It's deja vu all over again in Los Angeles, where a white knight has charged in from afar to rescue a locally based company from a hostile buyer.

Only this time, observers say, the white knight could well prevail. Washington Mutual, by some accounts, has a real chance of swatting down H.F. Ahmanson's hostile bid for Great Western Financial Corp.

"I think this is a done deal for Washington Mutual," said analyst Jay Tejera of Dain Bosworth Inc. in Minneapolis.

In many respects, the situation does echo the November 1995 battle for control of First Interstate Bancorp. Wells Fargo & Co.'s hostile bid ultimately prevailed over the friendly offer by Minneapolis-based First Bank System.

As in the earlier deal, the white knight is proposing a pooling of interests as an alternative to a deal that would be accounted for as a purchase. And in both cases, fear of layoffs is part of what drove the target company to seek an alternative.

In last battle, investors quickly showed their preference for Wells, bidding up the San Francisco company's shares and selling off First Bank shares.

But analysts noted some key differences that could alter the reception for the white knight this time.

Nancy Bush of Brown Brothers Harriman & Co said Wells' victory stemmed in part from its exceptional reputation on Wall Street.

"The hostile bidder was head and shoulders above the rest," Ms. Bush said, noting that investors were more inclined to give Wells Fargo's projections the benefit of the doubt.

Cost saving is usually "the determining factor" as shareholders evaluate rival merger plans, Ms. Bush added. Although Ahmanson may have some advantage over Washington Mutual, Ms. Bush argued that the cost-savings gap probably is not as wide an obstacle for Washington Mutual as it was for First Bank.

Another key difference its that Washington Mutual's bid is "cleaner" than the Minneapolis bank's, she said, pointing out that First Bank ran afoul of the Securities and Exchange Commission over its plan to use a share buyback.

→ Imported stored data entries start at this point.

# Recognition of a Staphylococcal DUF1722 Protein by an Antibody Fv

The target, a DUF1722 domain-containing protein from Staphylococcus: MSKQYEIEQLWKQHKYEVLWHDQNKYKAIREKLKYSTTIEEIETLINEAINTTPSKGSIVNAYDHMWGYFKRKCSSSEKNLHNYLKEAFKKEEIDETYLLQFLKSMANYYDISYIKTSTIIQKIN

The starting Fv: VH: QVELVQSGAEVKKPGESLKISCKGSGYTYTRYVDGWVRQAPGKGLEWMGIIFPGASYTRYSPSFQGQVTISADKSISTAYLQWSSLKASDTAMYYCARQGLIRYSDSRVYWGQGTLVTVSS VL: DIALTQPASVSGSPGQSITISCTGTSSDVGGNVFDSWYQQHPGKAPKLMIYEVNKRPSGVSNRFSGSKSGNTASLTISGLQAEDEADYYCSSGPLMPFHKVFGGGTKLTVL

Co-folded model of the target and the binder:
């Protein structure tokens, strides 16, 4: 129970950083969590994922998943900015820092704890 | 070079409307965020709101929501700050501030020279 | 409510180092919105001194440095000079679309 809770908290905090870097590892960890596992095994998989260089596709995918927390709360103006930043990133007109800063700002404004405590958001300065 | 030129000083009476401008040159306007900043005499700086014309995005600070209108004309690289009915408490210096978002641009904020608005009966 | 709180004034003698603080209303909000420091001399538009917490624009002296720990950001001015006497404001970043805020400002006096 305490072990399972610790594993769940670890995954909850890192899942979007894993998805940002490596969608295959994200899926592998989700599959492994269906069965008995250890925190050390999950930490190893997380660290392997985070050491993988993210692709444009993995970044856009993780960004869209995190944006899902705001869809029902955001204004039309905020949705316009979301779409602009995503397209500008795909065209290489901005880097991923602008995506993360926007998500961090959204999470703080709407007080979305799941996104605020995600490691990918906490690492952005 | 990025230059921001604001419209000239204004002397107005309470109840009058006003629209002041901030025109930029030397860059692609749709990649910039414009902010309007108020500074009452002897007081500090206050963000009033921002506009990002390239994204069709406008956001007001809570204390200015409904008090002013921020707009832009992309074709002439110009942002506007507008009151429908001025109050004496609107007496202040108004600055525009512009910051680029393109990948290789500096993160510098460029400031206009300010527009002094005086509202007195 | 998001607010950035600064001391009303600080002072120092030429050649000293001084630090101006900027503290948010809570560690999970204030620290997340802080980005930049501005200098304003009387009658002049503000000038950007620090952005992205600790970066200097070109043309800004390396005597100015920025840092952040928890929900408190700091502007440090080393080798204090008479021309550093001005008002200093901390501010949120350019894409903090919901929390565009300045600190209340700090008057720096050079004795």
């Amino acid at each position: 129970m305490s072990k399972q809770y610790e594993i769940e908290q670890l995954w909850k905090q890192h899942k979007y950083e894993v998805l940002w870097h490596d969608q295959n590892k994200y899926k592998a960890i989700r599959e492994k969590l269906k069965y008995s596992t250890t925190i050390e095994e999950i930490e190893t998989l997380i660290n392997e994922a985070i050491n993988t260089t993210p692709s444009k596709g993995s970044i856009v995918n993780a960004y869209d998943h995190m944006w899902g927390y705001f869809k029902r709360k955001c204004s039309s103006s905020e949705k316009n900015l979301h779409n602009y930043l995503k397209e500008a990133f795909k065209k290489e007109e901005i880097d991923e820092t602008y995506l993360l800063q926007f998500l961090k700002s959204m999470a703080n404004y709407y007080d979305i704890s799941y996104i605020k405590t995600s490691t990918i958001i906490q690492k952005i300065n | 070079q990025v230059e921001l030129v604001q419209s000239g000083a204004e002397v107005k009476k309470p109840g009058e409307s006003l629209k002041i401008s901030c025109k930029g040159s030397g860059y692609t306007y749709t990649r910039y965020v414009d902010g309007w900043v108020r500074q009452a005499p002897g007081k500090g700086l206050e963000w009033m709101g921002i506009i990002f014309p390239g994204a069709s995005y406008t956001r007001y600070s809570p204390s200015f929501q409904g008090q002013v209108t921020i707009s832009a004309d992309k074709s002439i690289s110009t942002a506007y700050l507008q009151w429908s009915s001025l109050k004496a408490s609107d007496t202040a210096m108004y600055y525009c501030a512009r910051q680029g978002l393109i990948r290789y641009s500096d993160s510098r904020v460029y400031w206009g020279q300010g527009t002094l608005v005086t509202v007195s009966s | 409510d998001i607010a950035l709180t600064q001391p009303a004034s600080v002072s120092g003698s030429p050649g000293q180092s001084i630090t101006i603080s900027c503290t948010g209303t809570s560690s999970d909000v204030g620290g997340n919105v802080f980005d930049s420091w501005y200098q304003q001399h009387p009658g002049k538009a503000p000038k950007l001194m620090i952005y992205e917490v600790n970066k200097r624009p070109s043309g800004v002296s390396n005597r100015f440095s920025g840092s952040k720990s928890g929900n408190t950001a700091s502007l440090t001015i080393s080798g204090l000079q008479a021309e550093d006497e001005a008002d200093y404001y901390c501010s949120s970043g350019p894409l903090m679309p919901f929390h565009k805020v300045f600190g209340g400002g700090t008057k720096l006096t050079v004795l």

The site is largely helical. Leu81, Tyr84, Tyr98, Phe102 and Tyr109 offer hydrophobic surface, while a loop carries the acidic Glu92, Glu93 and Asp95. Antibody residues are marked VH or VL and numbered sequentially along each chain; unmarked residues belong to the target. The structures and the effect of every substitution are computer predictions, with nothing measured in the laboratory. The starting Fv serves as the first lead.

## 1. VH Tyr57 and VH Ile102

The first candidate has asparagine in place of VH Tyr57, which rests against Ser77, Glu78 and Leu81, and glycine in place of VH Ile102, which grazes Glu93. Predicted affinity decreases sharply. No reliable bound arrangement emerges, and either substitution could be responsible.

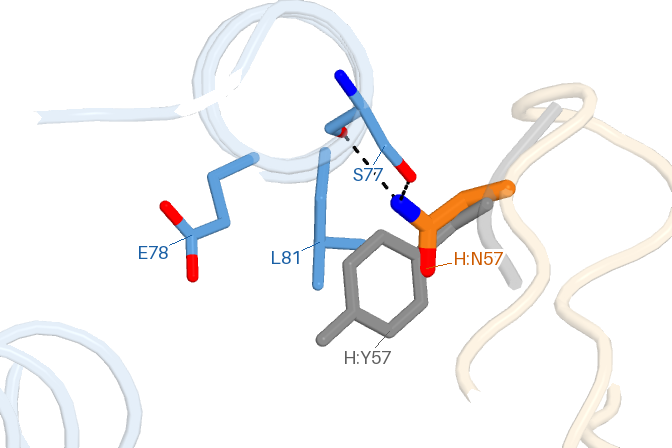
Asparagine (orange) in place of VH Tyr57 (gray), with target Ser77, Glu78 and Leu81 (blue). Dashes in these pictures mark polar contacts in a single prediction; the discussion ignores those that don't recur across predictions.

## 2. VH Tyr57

And Washington Mutual, with 22 recent deals under its belt, has the edge in merger experience, Mr. Tejera said. "Ahmanson is just doubling down in a business that hasn't grown enough for them. Washington Mutual will cut costs, but do it in a way that is a lot more palatable."

He recalled the furor over Ahmanson chairman Charles Rinehart's statement suggesting that if there were any job cuts, they would come from Great Western's staff. "Ahmanson made a huge tactical mistake in saying they would slash and burn Great Western-that indicates the amateurishness of their bid," the analyst said.

What's more, Washington Mutual may have history on its side. In the handful of contested mergers in the banking industry, several white knights have succeeded.

In 1987, Marine Corp. sold to Banc One Corp., Columbus, Ohio, as an alternative to an unsolicited offer from Milwaukee rival Marshall & Ilsley Corp.

The following year, United Missouri Bancshares of Kansas City made a surprise offer for Centerre Bancorp, only to see the target's St. Louis neighbor, Boatmen's Bancshares, jump in with a friendly offer that ultimately prevailed.

And in a 1991 a battle involving Cleveland banks, Society Corp. acquired Ameritrust, which had received an unwelcome bid from National City Corp.

In fact, Ms. Bush said, the friendly bidder usually has the advantage. "There's always the issue of revenue slowdown during the integration" of two companies, she said. And a revenue slowdown is all the more likely, she said, when the new owner just completed a hostile deal.